The following definitions can help you to better understand the information on our Quality Matters pages:

Accreditation: determination by an accrediting organization, such as The Joint Commission, that a hospital meets certain national standards that lead to quality care.

Best practices: practices that have been determined to be most effective by a majority of professionals in a particular field.

Board certification: Board certification demonstrates a physician’s exceptional expertise in a particular specialty and/or subspecialty of medical practice. At LMH, all physicians must be board certified or board eligible, which means the physician is qualified to continue the pursuit of certification.

Clinical practice guidelines: guidelines that have been identified by experts to be the most effective in treating a specific symptom or condition.

Credential: a verification of a practitioner’s medical license, education, training, experience and current competence.

Evidence-based guidelines: guidelines that have been developed based on scientific evidence and are consistent with current professional knowledge.

Health care quality: doing the right thing, at the right time, for the right person, and getting the best possible health outcome.

Privilege: granting a practitioner permission to treat specific medical conditions or perform specific procedures.
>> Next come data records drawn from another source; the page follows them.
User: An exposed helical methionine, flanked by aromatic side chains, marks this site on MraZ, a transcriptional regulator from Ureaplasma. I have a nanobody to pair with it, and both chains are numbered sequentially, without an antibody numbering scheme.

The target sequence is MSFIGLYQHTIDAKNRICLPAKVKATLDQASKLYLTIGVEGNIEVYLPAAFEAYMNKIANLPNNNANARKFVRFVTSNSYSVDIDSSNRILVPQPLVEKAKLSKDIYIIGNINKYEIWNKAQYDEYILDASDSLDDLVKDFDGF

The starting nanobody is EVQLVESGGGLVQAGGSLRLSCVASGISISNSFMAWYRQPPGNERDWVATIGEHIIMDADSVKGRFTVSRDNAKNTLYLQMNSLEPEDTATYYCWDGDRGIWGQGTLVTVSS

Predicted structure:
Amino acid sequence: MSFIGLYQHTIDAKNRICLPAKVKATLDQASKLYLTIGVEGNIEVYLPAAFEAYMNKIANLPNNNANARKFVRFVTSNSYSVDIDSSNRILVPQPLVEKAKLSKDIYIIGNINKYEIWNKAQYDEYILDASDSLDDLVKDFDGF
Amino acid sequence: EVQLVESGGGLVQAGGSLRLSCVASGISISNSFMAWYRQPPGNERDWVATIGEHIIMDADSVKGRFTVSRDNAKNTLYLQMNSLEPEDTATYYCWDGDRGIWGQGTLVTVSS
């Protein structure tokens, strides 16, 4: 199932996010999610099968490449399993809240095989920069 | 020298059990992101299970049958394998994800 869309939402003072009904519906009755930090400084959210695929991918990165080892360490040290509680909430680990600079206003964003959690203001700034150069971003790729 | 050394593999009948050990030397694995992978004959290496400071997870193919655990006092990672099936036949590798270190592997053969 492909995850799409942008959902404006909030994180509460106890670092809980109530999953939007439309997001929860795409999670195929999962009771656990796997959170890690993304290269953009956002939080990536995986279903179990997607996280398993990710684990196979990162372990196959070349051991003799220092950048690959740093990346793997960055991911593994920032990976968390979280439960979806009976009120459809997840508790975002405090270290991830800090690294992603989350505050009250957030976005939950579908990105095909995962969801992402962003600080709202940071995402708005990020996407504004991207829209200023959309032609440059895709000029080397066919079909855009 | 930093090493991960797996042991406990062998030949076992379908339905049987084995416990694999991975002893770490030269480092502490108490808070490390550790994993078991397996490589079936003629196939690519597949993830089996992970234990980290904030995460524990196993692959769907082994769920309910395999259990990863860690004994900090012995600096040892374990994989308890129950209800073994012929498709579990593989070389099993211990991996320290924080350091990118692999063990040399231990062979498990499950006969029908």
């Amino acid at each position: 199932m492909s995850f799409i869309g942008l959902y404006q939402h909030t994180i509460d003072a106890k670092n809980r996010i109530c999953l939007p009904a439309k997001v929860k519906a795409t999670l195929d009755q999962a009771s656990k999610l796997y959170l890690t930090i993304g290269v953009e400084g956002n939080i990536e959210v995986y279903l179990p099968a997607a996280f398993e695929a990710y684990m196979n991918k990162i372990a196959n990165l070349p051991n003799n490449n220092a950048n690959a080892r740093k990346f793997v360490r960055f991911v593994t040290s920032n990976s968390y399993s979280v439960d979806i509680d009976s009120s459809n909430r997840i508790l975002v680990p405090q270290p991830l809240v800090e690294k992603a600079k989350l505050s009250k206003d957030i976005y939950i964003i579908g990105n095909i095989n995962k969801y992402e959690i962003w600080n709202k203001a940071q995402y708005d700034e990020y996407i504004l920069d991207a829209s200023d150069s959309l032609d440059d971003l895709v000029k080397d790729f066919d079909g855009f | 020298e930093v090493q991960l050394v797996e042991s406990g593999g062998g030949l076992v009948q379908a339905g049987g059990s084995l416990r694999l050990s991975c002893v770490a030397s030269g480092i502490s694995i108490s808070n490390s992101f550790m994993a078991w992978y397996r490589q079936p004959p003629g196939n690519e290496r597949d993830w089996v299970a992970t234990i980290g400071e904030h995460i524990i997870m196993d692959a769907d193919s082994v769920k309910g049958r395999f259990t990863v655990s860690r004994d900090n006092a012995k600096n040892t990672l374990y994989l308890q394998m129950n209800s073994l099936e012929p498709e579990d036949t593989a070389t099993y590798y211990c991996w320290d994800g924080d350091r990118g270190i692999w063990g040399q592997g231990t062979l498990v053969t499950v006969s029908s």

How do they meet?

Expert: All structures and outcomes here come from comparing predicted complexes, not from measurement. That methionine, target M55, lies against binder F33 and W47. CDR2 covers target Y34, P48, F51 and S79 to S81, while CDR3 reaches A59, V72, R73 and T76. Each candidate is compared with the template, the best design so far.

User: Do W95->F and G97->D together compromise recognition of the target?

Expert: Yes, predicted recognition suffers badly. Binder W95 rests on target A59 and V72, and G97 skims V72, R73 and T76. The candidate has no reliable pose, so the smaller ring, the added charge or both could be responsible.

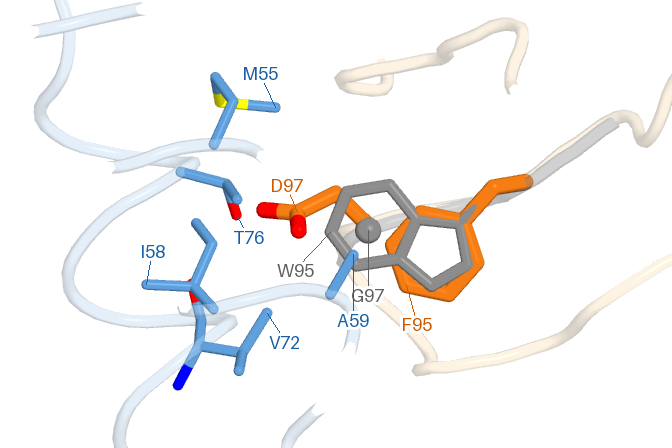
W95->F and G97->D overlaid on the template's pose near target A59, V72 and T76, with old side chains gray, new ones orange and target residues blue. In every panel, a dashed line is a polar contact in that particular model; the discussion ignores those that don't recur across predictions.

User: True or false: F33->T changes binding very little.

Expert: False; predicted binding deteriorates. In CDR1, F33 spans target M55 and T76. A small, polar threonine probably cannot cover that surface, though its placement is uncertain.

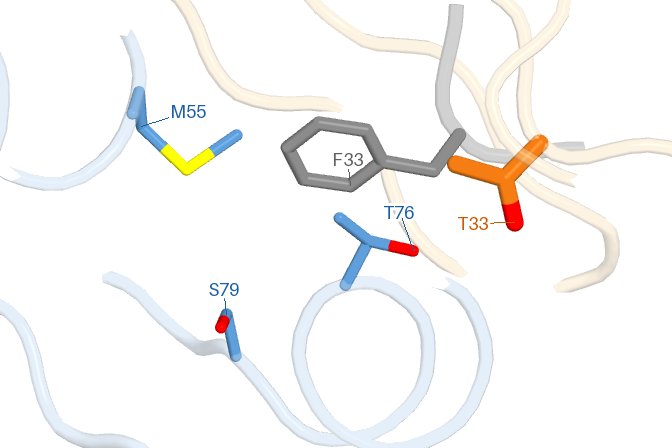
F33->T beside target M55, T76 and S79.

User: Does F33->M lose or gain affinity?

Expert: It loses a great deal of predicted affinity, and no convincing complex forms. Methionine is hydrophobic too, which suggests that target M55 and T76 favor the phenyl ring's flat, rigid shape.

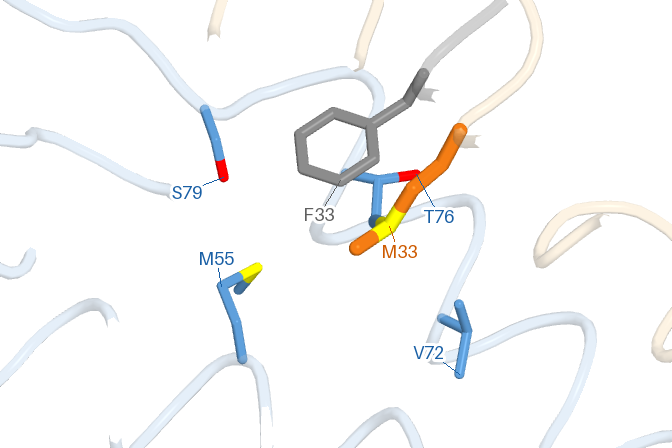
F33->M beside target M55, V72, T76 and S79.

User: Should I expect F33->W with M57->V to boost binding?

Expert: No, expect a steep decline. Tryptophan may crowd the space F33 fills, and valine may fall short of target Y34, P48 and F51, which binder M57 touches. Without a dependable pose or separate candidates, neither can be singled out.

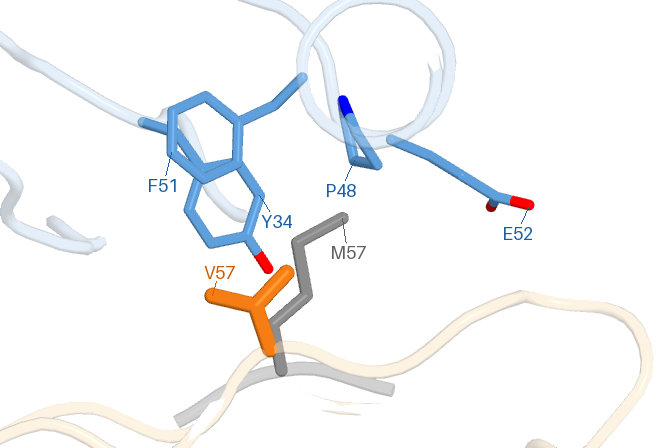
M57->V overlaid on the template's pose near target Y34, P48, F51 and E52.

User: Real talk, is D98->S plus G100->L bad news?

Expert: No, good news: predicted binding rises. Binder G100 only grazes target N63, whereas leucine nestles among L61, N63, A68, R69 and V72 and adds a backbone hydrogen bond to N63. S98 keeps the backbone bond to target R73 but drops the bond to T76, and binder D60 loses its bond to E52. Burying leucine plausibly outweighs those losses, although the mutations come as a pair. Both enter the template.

Clinical privileges are granted based on the practitioner’s training, experience and current competence.

Quality indicator: an indirect measure of quality that provides a perspective on hospital quality of care, or an aspect of care that serves as a proxy for quality (e.g. mortality, length of stay, over utilization).

Quality measure: A measure is based on scientific evidence and can reflect guidelines, standards of care or practice parameters. A quality measure converts medical information from patient records into a rate or percentage that allows you to assess quality performance.